WORK INSTRUCTION: Using the listing below, return every line that includes "side".
_____
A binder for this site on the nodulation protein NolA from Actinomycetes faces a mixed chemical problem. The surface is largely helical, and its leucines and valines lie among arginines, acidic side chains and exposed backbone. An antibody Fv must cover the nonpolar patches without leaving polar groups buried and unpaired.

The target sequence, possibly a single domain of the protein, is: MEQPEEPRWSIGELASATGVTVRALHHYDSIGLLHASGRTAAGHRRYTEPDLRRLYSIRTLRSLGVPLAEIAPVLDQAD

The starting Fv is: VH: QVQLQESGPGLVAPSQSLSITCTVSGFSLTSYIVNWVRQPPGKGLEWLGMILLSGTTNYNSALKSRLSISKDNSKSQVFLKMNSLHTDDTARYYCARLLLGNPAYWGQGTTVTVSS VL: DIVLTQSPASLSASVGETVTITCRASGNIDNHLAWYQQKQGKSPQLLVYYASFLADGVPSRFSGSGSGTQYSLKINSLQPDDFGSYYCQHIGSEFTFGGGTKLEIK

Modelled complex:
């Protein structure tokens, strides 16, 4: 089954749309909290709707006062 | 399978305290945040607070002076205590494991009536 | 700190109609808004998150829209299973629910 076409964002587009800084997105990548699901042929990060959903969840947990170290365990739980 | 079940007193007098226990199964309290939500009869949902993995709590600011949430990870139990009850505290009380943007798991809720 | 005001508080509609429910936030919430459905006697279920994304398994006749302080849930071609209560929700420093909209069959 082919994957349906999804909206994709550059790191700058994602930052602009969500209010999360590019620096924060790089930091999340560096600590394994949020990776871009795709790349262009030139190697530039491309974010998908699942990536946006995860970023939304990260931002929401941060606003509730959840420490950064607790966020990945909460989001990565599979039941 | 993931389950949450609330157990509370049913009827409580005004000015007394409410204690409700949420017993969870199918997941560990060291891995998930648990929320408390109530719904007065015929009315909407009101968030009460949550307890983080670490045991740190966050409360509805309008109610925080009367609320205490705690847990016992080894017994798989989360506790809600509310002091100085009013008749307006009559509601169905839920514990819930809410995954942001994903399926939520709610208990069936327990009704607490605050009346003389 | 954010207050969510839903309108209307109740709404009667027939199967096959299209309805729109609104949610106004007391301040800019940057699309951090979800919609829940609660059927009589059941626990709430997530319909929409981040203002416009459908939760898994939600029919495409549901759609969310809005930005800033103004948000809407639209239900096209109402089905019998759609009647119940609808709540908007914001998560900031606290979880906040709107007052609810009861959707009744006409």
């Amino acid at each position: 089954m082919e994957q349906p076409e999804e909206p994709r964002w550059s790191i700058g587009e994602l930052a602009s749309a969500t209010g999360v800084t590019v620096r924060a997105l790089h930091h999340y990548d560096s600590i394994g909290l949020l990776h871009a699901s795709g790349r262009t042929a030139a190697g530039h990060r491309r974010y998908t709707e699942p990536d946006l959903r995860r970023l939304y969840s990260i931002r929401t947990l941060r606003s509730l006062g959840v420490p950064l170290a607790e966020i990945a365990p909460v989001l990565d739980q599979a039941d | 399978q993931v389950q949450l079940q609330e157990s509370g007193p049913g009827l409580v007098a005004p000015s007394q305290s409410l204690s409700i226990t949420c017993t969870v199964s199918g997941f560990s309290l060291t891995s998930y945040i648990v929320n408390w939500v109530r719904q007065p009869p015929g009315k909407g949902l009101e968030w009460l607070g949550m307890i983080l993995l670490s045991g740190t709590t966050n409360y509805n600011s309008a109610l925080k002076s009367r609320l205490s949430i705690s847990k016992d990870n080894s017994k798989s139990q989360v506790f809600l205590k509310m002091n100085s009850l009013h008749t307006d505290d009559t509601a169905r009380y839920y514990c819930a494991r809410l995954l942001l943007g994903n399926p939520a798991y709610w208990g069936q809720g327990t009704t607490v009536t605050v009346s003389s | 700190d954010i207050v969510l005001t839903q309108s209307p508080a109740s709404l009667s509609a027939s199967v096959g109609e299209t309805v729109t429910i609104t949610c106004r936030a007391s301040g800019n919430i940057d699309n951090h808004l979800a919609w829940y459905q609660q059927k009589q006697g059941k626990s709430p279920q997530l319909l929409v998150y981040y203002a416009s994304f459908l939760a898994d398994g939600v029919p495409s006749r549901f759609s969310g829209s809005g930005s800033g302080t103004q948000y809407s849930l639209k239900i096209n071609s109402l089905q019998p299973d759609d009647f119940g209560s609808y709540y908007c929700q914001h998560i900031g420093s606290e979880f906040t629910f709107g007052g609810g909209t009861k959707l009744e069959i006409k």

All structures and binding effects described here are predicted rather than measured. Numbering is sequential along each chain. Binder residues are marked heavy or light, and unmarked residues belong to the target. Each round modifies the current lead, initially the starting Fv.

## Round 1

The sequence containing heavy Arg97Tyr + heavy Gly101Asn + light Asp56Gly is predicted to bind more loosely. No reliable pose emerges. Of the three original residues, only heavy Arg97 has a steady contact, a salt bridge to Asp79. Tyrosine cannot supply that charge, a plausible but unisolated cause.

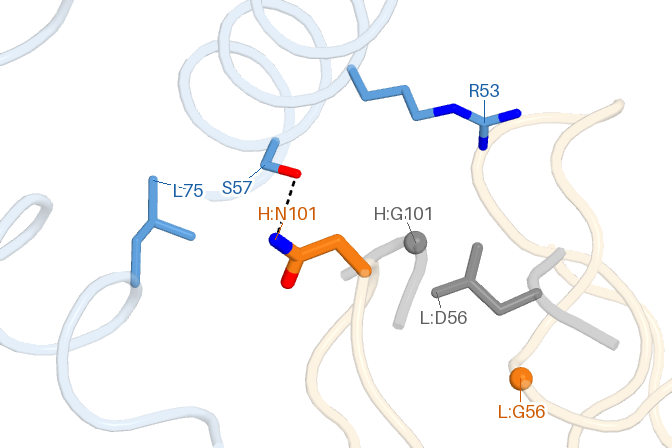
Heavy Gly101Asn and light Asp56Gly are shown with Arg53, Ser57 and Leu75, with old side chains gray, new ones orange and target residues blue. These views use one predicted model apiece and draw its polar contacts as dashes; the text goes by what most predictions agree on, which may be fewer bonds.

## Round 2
_____
YOUR SOLUTION:
A binder for this site on the nodulation protein NolA from Actinomycetes faces a mixed chemical problem. The surface is largely helical, and its leucines and valines lie among arginines, acidic side chains and exposed backbone. An antibody Fv must cover the nonpolar patches without leaving polar groups buried and unpaired.
Heavy Gly101Asn and light Asp56Gly are shown with Arg53, Ser57 and Leu75, with old side chains gray, new ones orange and target residues blue. These views use one predicted model apiece and draw its polar contacts as dashes; the text goes by what most predictions agree on, which may be fewer bonds.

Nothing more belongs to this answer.